むしろ日本人のゲームに対するプレイスタイルは先進的なのではないか? というお話

 ネット上で何気なくニュース諸々を閲覧していると、それとなく気になる話題が目に飛び込んできた。

  • 国内ゲーム商戦、厳冬の兆し MS・ソニーは“日本外し” 低下する日本市場の存在感
  • 「据え置きゲーム」を「ゲーム」と略して大げさに見せるあたり、そっち系のメディアによくある手法だが、要約すると「PS4」や「Xbox One」を本年末に国内投入しない嘆かわしさをそれとなく記事にしました、という内容だ。

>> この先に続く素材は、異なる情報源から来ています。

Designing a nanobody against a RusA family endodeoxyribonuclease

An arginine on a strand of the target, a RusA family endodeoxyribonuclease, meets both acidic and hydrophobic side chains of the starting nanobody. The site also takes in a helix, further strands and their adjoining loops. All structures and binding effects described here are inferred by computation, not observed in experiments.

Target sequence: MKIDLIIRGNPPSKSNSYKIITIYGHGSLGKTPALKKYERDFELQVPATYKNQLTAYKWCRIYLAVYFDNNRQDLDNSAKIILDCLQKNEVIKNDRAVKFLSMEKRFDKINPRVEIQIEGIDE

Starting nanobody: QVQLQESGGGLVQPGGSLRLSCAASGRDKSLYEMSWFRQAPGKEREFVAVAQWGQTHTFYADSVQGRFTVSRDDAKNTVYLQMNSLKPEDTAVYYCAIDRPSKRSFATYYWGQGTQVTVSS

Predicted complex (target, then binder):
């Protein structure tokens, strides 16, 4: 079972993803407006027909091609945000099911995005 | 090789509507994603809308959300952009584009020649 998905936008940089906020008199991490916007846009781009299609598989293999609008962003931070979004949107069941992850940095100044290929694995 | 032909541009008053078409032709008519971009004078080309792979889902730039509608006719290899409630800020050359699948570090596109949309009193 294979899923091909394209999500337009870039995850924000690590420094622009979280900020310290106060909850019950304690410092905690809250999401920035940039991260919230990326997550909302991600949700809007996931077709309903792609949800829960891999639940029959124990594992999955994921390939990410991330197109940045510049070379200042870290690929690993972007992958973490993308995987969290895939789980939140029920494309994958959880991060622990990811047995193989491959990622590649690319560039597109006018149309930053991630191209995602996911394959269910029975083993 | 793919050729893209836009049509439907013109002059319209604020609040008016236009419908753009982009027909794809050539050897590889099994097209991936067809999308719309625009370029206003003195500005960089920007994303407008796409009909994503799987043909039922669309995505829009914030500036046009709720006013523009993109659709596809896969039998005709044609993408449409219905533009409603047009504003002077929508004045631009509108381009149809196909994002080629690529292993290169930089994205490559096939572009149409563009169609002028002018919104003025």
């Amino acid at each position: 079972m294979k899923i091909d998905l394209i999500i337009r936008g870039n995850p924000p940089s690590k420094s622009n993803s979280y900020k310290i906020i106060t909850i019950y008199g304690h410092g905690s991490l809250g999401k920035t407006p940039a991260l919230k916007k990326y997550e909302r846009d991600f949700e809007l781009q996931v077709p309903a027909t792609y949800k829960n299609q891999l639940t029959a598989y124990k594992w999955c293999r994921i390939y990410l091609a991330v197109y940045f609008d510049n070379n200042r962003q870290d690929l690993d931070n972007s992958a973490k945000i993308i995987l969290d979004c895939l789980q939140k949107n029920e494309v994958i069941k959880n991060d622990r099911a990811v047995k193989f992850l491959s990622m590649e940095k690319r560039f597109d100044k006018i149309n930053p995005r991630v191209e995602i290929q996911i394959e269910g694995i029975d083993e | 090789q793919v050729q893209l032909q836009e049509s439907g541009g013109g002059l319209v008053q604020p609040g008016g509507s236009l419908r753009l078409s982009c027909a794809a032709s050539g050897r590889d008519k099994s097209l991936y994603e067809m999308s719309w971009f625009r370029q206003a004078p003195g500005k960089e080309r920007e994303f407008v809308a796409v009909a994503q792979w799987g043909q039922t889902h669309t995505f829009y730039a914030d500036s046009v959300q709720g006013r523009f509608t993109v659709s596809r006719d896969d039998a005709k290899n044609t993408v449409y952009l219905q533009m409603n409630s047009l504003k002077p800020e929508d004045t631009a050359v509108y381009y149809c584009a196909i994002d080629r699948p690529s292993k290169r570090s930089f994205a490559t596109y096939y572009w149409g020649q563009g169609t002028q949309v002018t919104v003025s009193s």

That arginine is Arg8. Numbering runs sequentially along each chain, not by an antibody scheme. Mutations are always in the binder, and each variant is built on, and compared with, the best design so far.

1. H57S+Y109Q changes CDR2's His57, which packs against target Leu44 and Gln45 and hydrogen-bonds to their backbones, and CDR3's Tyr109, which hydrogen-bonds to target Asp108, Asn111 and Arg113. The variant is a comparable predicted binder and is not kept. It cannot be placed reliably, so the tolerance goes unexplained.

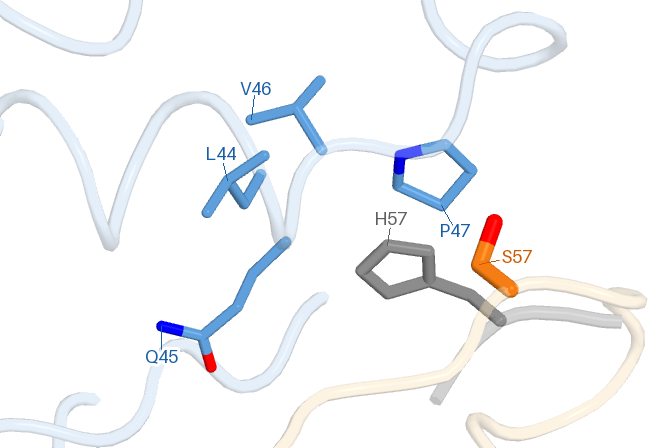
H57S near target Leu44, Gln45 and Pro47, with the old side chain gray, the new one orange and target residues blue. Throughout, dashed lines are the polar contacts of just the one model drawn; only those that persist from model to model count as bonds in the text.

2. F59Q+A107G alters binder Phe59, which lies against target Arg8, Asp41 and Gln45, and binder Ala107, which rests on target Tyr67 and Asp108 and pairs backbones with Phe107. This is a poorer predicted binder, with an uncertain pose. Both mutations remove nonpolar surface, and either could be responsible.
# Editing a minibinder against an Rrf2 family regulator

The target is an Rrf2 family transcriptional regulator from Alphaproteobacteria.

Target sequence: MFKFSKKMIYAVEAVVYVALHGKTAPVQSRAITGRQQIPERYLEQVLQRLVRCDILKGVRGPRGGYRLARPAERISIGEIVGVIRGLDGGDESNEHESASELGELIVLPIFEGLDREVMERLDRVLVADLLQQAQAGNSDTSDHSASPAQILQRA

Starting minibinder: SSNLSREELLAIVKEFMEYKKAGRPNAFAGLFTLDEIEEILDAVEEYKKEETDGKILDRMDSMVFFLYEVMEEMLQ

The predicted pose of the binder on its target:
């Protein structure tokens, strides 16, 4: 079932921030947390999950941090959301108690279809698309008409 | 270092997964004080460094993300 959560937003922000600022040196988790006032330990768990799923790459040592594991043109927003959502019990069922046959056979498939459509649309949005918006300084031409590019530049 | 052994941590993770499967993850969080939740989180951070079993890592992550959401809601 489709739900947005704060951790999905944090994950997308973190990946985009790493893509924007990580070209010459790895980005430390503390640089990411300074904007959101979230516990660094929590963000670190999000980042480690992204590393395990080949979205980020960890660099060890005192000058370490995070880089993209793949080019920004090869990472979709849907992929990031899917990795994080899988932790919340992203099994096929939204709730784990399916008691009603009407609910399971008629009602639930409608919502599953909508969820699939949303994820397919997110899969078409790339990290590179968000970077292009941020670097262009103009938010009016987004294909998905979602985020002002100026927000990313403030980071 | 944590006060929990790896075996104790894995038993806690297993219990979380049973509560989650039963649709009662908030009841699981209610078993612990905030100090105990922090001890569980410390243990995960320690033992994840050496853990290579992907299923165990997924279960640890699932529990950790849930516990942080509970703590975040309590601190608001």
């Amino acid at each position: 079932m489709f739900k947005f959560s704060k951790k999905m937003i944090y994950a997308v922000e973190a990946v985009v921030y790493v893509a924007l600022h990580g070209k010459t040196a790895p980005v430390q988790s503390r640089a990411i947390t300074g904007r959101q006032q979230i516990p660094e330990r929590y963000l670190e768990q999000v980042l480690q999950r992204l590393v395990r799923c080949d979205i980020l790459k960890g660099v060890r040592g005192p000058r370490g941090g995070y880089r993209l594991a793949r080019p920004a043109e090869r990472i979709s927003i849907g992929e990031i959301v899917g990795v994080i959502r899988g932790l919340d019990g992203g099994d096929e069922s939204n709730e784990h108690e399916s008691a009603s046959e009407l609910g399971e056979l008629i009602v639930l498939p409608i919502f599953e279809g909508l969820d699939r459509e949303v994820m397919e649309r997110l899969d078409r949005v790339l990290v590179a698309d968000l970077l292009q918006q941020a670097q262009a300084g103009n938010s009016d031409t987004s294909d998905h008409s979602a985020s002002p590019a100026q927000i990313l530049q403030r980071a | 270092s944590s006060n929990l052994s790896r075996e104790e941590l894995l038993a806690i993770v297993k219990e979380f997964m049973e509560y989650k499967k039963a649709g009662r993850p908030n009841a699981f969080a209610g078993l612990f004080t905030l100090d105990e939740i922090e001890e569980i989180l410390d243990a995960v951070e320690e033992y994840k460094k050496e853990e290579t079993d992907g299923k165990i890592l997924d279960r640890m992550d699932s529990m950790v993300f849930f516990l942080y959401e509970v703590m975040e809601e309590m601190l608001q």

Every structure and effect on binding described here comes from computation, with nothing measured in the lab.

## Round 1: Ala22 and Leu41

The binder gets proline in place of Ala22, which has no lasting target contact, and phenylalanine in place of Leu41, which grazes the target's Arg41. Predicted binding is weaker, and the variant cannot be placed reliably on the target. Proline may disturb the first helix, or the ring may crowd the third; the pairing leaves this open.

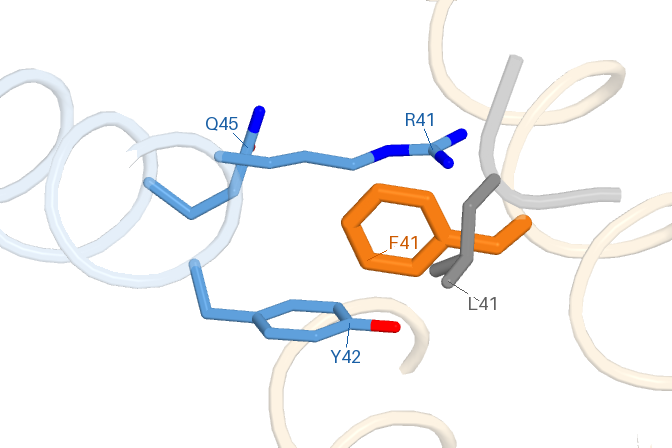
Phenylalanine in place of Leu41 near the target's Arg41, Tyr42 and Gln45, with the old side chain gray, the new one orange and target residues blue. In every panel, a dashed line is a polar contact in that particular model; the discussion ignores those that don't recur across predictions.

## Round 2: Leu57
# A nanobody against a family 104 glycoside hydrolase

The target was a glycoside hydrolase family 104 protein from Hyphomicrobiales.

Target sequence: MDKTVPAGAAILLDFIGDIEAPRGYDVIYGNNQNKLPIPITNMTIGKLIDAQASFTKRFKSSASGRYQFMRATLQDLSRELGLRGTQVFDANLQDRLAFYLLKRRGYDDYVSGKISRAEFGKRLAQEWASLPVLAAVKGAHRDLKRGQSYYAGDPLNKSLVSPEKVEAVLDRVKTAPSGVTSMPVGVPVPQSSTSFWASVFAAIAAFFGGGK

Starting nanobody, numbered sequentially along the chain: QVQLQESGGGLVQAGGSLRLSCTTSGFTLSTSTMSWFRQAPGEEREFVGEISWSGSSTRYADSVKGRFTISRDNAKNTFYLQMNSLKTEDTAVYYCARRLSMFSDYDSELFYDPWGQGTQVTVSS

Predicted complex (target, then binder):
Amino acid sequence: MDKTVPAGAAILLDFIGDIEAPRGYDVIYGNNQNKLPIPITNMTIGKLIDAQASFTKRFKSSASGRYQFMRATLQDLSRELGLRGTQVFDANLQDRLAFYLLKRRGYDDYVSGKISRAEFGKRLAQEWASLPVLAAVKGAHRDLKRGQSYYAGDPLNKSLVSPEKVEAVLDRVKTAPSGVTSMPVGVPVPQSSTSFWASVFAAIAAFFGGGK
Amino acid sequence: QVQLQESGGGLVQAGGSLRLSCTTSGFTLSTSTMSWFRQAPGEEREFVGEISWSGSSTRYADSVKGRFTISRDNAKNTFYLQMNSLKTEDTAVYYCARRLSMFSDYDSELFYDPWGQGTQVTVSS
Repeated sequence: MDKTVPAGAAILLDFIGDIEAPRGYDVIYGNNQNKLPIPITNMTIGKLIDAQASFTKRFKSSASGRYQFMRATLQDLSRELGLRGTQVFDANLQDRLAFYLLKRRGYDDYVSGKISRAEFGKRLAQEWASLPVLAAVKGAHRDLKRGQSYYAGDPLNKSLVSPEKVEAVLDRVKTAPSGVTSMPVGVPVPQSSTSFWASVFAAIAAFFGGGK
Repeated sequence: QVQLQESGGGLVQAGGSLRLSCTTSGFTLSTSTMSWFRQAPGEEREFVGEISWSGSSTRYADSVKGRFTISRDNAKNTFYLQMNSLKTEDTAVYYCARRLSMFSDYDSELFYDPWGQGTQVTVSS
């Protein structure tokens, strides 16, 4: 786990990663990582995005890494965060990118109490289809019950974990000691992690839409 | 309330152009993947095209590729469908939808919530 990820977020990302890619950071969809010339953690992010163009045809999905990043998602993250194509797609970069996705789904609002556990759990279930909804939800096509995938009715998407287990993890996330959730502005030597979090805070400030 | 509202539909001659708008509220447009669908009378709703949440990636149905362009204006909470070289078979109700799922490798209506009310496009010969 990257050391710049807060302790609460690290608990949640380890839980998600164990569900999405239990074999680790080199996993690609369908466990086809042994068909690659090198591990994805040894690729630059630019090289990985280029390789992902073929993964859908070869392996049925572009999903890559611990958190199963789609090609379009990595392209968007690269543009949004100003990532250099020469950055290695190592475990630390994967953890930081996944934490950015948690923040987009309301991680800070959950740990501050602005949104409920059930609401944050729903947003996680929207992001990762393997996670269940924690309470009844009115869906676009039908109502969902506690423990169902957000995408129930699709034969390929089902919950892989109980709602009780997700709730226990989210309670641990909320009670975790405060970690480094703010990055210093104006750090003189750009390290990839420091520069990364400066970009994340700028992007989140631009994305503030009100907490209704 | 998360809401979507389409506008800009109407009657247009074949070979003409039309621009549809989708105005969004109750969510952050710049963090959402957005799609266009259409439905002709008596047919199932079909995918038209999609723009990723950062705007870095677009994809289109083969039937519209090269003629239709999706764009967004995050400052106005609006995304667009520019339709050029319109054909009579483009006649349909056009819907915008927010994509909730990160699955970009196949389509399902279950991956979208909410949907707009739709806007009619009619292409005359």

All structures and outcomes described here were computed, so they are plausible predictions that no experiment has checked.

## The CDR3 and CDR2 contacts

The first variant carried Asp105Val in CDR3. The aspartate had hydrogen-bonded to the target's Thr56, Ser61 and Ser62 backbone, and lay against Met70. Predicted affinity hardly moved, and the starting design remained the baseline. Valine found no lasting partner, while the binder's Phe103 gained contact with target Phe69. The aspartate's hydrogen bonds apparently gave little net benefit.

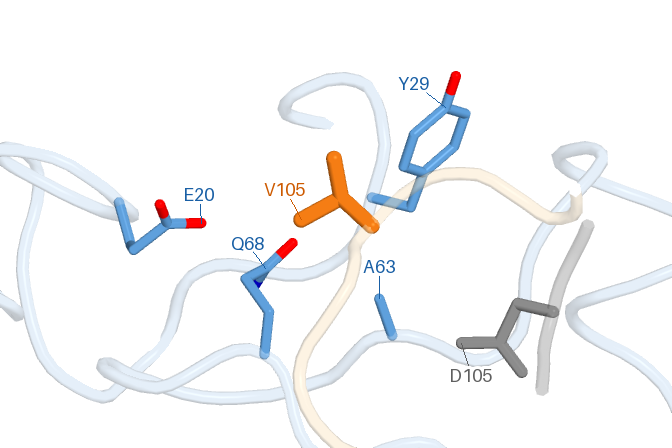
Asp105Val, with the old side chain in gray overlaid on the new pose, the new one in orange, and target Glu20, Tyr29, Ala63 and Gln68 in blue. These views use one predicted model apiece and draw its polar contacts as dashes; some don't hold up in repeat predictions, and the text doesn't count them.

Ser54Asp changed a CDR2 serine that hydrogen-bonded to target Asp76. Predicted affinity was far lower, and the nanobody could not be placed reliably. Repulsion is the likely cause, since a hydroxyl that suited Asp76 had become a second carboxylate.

しかし、記事の文末辺りでも述べられているとおり、昨今の国内ゲーム市場は携帯ゲーム機が非常に強く、自分のみならず大勢のゲームファンから久しく呟かれている「据え置き機から携帯機へのシフト」がもの凄い勢いで進んでいる珍しい国でもある。

     この状態をどう見るべきかは、据え置きが好きなのか携帯が好きなのか、はたまたその人のプレイスタイルといった価値観で異なるだろうけれど、私個人の見解で書かせてもらえれば「むしろ日本人のゲームスタイルが先進的」という一面もあるのではないか……と考えている。

     やや突飛な意見で恐縮ではあるが、そもそも据え置きゲーム機というのはハードウェアの制限(電源を供給し続けないとゲーム機に必要なロジックとその性能を維持するのが難しく、且つ表示先がテレビやモニタしかなかった昔の技術)から誕生した産物みたいな側面もある。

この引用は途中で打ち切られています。